● EXERCISE GOAL: The lines from the top of the records below through the one containing "The predicted pose" are to be transcribed exactly, and nothing else is to be added.

● DATASET ENTRIES:

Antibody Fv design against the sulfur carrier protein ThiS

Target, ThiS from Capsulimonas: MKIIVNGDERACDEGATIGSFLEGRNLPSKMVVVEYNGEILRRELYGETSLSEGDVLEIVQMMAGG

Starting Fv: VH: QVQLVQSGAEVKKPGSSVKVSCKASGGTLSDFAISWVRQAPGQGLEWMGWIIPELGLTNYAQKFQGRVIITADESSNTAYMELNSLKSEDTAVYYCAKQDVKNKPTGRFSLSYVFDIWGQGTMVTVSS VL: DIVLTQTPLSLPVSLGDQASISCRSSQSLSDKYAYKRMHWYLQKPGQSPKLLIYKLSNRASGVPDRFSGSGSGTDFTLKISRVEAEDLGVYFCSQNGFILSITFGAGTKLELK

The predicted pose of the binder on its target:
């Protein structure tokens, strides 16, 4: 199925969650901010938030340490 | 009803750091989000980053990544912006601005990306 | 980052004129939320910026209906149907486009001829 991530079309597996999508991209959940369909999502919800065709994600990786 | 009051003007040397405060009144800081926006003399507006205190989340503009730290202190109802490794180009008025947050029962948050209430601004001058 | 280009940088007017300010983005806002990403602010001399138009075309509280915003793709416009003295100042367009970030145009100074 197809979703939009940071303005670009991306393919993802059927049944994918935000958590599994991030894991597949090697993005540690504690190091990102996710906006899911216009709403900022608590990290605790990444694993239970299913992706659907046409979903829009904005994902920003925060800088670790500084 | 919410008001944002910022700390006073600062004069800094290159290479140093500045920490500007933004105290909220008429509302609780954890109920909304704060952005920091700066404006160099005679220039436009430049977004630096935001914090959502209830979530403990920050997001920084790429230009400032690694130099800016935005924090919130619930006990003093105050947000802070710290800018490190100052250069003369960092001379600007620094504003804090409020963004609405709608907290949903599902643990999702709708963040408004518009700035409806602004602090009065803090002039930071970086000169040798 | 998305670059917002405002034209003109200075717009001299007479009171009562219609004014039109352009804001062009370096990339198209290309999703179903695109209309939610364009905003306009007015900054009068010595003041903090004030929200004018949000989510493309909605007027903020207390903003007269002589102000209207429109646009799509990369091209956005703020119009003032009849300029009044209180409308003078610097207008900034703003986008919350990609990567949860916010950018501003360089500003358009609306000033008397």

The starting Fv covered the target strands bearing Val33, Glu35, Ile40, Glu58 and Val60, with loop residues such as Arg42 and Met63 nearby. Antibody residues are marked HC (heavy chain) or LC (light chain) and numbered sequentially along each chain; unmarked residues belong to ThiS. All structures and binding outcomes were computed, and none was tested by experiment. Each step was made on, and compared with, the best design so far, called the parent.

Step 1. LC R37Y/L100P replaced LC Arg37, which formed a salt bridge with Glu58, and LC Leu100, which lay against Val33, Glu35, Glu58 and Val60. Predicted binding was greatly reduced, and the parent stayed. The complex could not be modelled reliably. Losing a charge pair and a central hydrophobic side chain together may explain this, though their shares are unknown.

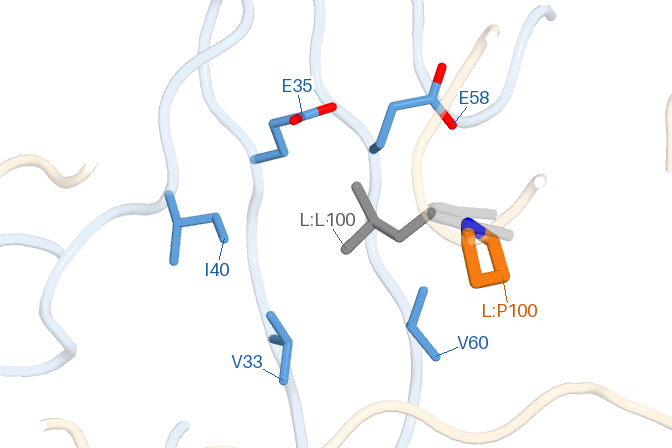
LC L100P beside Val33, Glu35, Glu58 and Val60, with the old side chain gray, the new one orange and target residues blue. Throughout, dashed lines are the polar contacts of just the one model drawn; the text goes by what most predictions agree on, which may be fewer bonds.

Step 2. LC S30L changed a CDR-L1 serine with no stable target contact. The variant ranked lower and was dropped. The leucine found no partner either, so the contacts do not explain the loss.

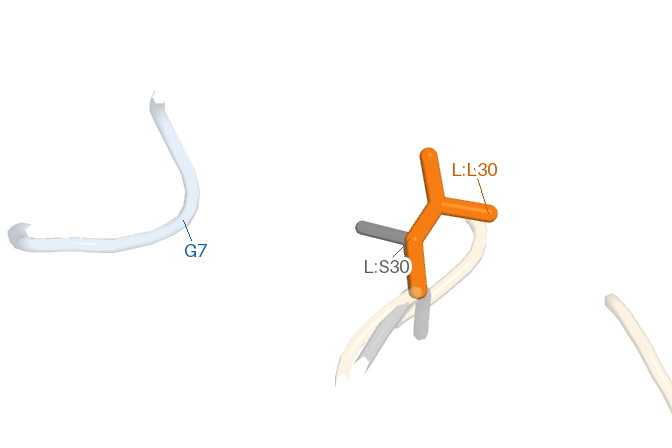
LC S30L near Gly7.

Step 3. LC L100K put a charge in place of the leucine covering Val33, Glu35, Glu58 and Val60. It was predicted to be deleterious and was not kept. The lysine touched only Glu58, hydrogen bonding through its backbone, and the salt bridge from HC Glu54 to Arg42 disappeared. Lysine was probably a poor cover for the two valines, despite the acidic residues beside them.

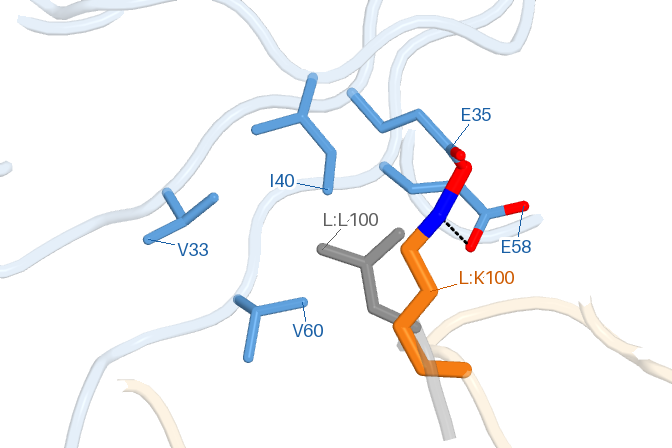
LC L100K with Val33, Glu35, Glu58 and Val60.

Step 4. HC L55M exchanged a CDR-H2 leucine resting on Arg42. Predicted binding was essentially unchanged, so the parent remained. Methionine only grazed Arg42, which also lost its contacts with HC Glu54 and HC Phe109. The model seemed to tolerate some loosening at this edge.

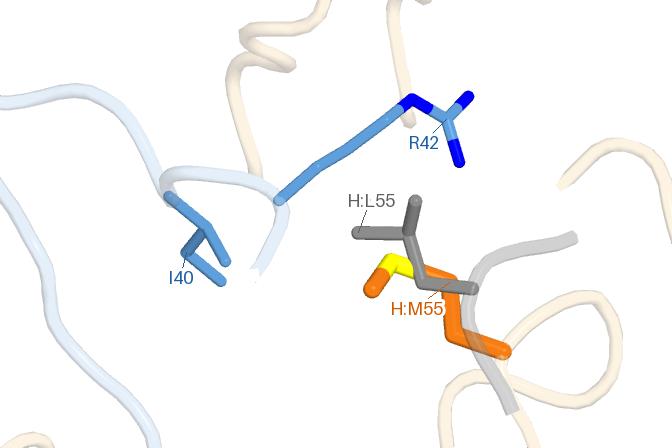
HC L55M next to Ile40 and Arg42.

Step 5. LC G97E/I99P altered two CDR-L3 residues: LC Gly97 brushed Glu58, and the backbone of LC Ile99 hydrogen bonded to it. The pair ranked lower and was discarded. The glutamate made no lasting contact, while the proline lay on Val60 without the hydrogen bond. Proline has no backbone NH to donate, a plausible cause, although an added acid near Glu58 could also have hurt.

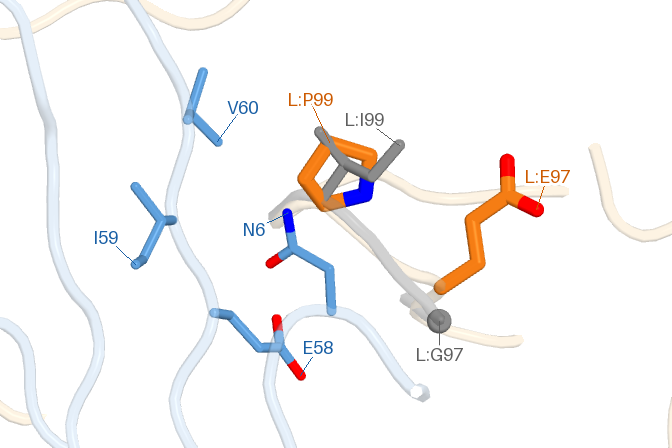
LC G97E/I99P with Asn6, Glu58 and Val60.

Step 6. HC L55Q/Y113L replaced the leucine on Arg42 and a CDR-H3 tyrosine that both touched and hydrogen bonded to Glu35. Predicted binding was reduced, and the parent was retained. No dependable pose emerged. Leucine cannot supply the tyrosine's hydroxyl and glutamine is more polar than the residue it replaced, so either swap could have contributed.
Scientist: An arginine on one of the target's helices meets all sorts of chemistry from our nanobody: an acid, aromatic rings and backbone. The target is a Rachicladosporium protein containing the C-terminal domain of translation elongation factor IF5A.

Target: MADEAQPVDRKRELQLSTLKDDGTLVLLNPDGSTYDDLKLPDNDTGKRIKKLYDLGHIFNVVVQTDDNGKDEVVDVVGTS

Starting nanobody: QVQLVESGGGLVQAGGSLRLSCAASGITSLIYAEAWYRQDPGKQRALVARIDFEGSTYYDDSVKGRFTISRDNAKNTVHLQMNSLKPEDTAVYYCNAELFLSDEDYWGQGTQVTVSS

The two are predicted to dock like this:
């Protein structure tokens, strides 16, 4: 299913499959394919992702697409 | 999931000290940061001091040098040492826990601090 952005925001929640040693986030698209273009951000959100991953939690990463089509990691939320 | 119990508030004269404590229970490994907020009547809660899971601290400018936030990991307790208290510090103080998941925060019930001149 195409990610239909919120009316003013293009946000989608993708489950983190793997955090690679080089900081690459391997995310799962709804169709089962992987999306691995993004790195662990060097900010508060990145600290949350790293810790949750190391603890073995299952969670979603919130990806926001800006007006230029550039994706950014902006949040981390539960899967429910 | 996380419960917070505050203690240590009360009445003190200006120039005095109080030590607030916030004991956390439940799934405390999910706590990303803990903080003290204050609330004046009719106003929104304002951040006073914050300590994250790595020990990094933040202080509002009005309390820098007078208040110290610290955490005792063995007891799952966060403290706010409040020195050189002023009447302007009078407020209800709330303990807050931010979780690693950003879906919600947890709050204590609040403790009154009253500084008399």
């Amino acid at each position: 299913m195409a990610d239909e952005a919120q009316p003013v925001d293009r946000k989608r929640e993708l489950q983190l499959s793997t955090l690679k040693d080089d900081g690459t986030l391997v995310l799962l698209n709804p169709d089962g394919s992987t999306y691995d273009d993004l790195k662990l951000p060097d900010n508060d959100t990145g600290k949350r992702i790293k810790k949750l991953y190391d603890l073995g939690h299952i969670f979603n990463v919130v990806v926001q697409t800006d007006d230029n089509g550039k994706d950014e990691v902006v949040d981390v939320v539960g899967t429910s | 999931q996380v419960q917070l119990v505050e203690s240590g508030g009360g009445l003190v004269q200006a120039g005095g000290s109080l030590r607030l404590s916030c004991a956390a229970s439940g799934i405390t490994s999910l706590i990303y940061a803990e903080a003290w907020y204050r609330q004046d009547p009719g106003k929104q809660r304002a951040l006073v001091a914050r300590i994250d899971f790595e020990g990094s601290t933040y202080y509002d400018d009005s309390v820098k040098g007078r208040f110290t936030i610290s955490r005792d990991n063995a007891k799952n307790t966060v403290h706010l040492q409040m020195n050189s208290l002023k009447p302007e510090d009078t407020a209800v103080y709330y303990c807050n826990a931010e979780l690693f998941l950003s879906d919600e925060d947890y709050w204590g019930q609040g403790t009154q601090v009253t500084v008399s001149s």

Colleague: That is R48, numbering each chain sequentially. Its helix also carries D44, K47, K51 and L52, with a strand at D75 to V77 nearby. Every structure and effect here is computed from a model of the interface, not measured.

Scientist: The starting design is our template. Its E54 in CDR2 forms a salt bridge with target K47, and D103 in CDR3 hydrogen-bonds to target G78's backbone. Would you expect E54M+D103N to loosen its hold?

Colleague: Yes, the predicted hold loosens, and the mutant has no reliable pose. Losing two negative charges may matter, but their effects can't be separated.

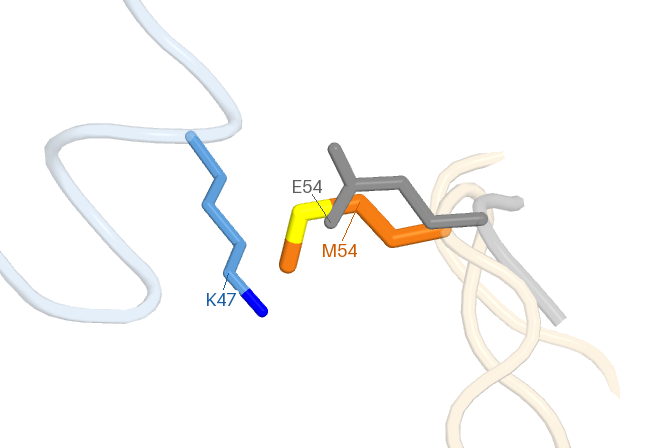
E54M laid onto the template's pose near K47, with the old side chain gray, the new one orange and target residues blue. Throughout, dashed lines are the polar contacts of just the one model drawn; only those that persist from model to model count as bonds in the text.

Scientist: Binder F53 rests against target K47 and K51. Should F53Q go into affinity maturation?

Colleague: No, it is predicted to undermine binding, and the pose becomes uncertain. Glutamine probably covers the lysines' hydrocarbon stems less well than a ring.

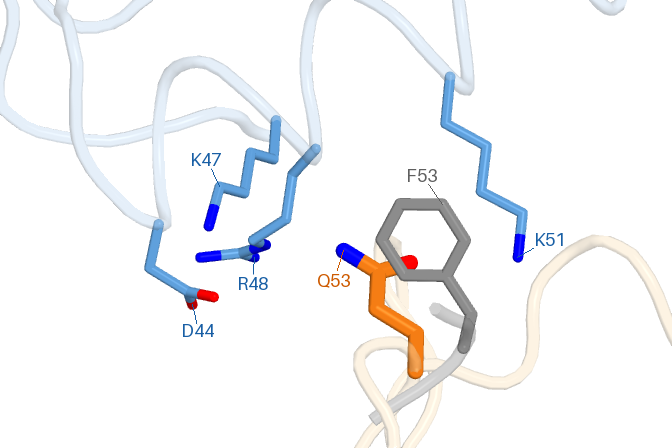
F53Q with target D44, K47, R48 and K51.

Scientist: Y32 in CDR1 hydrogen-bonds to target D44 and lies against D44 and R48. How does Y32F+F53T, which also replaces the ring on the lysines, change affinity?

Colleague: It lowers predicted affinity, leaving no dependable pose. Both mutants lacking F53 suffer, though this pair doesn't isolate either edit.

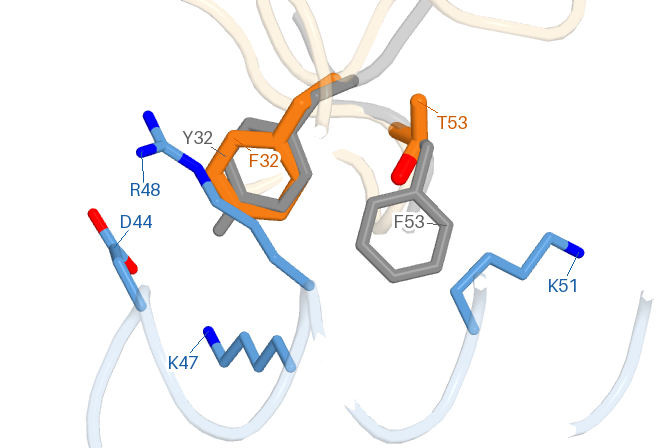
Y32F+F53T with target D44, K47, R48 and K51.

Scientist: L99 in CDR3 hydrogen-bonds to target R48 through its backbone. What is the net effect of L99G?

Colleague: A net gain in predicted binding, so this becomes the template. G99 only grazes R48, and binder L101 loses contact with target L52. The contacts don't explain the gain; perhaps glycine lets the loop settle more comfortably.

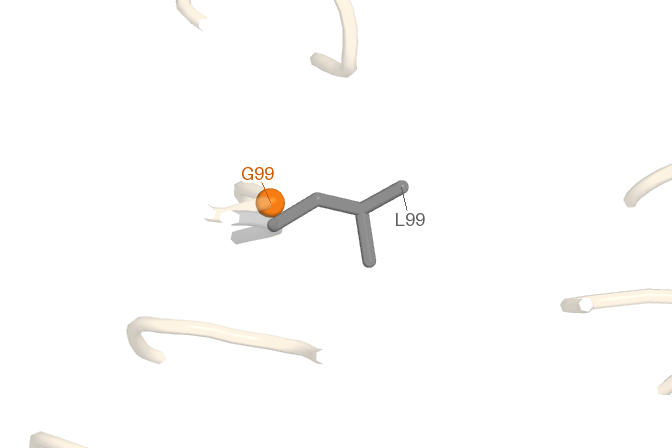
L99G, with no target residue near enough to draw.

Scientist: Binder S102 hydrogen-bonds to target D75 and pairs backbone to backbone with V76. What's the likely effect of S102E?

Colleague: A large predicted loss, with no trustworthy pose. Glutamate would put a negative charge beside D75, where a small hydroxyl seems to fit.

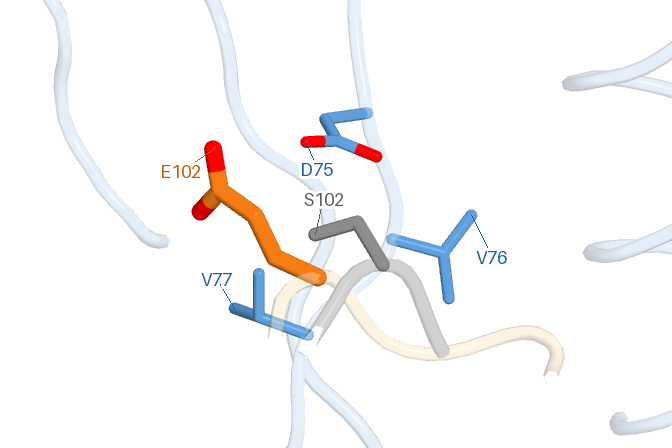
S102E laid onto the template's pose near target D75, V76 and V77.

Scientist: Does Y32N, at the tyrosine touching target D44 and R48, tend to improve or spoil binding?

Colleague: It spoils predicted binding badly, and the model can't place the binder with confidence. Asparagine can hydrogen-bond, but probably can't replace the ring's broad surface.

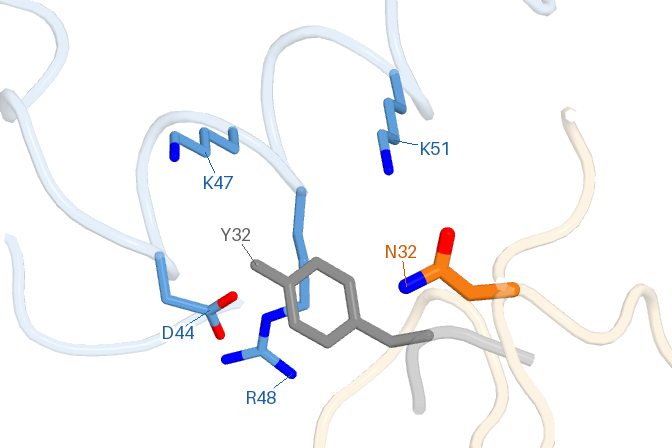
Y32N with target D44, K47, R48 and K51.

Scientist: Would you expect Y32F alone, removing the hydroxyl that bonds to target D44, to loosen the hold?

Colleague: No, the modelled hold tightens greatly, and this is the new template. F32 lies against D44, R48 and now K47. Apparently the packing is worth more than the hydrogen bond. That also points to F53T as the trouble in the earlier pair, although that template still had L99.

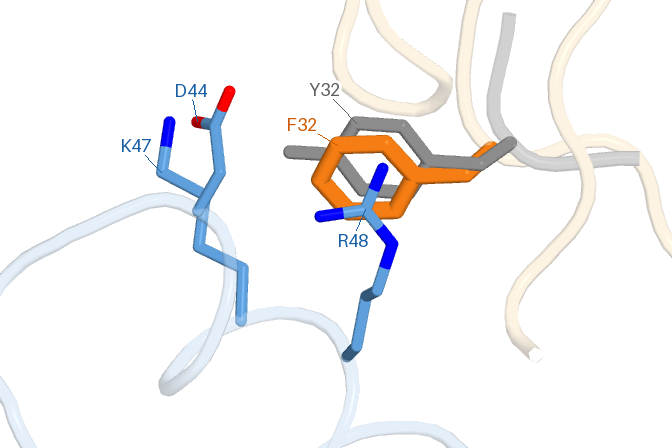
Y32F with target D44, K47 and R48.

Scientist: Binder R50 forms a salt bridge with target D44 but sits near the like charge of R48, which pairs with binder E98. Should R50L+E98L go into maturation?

● ANSWER TO THIS TASK:
Antibody Fv design against the sulfur carrier protein ThiS

Target, ThiS from Capsulimonas: MKIIVNGDERACDEGATIGSFLEGRNLPSKMVVVEYNGEILRRELYGETSLSEGDVLEIVQMMAGG

Starting Fv: VH: QVQLVQSGAEVKKPGSSVKVSCKASGGTLSDFAISWVRQAPGQGLEWMGWIIPELGLTNYAQKFQGRVIITADESSNTAYMELNSLKSEDTAVYYCAKQDVKNKPTGRFSLSYVFDIWGQGTMVTVSS VL: DIVLTQTPLSLPVSLGDQASISCRSSQSLSDKYAYKRMHWYLQKPGQSPKLLIYKLSNRASGVPDRFSGSGSGTDFTLKISRVEAEDLGVYFCSQNGFILSITFGAGTKLELK

The predicted pose of the binder on its target:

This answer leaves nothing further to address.